Much of our local adobe rancho history has crumbled into ruins, a trend that changed course at the turn of the 20th century, when gentleman farmers looking to escape urban life moved into the area to plant citrus groves in Escondido and develop equestrian facilities in Rancho Santa Fe. With a renewed interest in a simple life where handicraft and living close to nature was emphasized, landowners and their architects restored abandoned adobe structures and built new hacienda-style and Spanish Revival homes using bricks of native adobe mud.
The popularity of adobe ranch homes enjoyed another revival in the 1950s, though smaller in scale and in urban and suburban settings. The romance of these adobe homes is represented by the use of rough-cut beams, tile roofs, practical floorplans and commanding views.
Modern adobe construction wasn’t rare in San Diego’s North County, but it also wasn’t common — until a revival in the late 1940s. In the mid-20th century, it became so popular in the region that today the Escondido area has the highest concentration of adobe homes and structures anywhere in the country outside of New Mexico.
Given the thermal properties of thick adobe wall construction, which allows for less use of energy for cooling and heating, adobe builders were creating environmentally friendly “green” homes well before there was a call for such a thing.
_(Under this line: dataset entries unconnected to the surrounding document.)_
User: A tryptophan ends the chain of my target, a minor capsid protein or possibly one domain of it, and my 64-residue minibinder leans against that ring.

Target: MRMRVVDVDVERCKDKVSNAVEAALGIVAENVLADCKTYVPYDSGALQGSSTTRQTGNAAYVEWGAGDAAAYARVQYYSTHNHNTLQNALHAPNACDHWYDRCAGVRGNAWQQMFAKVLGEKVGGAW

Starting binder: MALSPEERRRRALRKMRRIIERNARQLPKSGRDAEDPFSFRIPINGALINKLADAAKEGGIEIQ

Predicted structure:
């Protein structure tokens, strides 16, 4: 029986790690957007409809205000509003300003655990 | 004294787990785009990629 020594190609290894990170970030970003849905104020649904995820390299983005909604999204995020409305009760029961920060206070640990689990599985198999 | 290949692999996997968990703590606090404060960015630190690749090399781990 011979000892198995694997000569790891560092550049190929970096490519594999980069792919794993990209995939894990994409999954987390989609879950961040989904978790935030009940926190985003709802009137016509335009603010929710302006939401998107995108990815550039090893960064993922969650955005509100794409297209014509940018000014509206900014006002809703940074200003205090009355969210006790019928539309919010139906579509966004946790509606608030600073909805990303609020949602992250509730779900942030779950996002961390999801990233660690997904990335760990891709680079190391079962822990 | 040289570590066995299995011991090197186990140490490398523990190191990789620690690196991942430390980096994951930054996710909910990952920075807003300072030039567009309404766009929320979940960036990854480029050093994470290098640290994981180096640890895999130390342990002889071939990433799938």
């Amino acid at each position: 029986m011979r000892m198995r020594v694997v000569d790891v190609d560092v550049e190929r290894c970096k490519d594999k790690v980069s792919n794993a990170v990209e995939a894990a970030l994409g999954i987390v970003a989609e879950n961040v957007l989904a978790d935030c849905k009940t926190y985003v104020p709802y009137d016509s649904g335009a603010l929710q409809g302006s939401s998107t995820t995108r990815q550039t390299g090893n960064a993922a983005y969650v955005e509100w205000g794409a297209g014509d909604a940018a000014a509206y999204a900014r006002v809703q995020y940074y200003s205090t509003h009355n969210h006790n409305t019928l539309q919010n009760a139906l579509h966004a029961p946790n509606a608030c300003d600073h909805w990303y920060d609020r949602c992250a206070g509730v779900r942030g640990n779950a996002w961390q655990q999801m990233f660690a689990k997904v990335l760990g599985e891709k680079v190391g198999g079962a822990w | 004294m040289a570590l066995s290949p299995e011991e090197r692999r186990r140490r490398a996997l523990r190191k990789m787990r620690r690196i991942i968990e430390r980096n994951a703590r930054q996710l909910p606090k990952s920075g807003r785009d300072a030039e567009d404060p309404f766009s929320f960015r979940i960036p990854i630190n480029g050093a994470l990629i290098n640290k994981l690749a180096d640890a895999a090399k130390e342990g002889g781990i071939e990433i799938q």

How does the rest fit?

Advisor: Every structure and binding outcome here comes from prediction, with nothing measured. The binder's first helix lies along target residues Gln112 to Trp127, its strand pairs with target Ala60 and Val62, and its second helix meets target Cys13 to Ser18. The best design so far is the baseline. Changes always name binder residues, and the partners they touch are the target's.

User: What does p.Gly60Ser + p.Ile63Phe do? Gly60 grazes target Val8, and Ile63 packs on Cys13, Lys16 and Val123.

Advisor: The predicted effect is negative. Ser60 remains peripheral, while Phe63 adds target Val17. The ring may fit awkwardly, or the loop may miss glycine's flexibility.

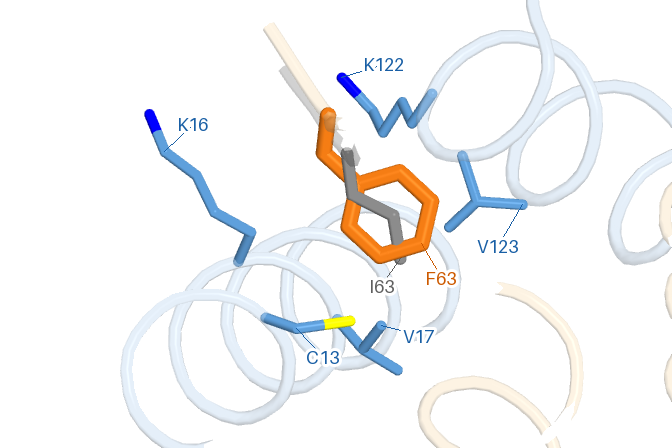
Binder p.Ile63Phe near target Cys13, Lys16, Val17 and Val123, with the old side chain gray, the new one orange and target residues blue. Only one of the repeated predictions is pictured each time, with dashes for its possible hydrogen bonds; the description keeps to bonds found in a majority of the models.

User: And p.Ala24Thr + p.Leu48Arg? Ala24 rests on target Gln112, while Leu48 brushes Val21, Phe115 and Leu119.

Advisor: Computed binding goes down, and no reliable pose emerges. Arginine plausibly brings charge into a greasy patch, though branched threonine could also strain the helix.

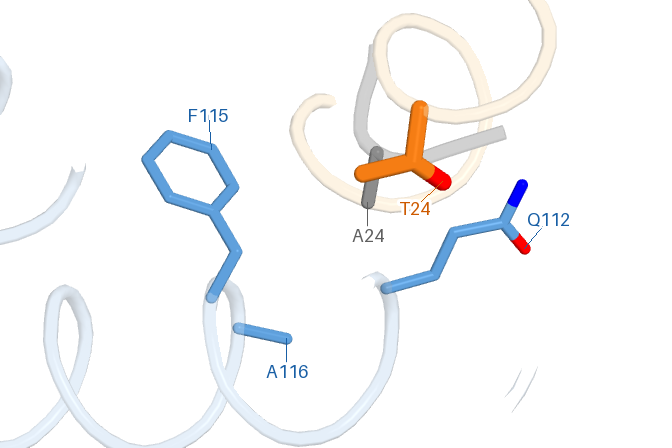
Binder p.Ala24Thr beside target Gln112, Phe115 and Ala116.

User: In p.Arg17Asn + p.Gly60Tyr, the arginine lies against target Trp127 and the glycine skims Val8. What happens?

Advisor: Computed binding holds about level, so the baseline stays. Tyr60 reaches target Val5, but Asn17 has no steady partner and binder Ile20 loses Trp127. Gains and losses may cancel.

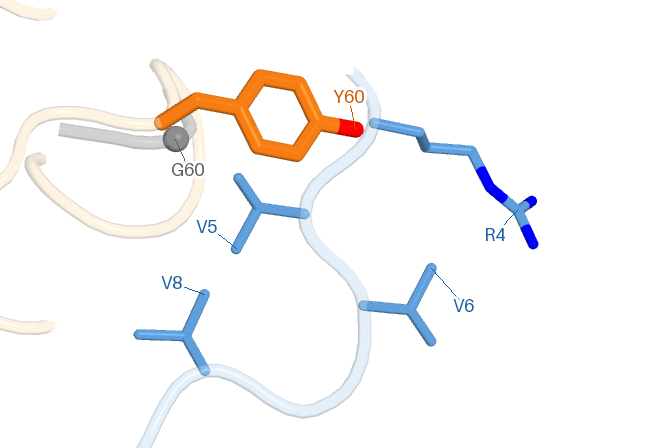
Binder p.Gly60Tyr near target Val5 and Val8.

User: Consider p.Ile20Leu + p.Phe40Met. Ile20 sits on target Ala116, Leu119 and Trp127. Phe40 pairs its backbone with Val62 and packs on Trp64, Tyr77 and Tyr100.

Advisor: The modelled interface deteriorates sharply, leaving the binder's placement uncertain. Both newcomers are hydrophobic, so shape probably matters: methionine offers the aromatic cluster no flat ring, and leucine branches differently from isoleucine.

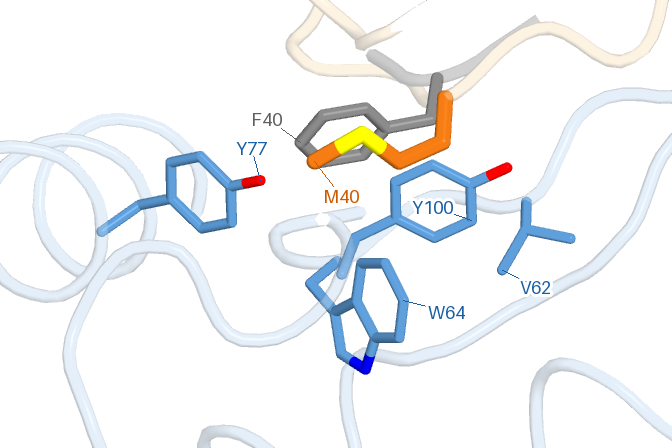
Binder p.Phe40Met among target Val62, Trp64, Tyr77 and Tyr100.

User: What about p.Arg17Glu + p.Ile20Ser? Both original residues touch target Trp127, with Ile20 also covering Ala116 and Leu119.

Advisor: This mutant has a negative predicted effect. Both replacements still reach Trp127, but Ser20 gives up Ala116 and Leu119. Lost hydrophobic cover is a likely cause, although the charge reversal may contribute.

Many of the homes were built with bricks made on site, reducing the need for shipping.
In the early 1980s, the state of California made significant changes to building codes – most notably seismic restrictions – which slowed the adobe building boom. As a result, though homes have been built featuring non-structural adobe brick facades, the era of true adobe home construction came to an end.
Because adobe houses will never be built on a large scale again in California, the collection of existing homes across San Diego’s North County is a finite treasure that requires the stewardship of people willing to maintain these now irreplaceable structures.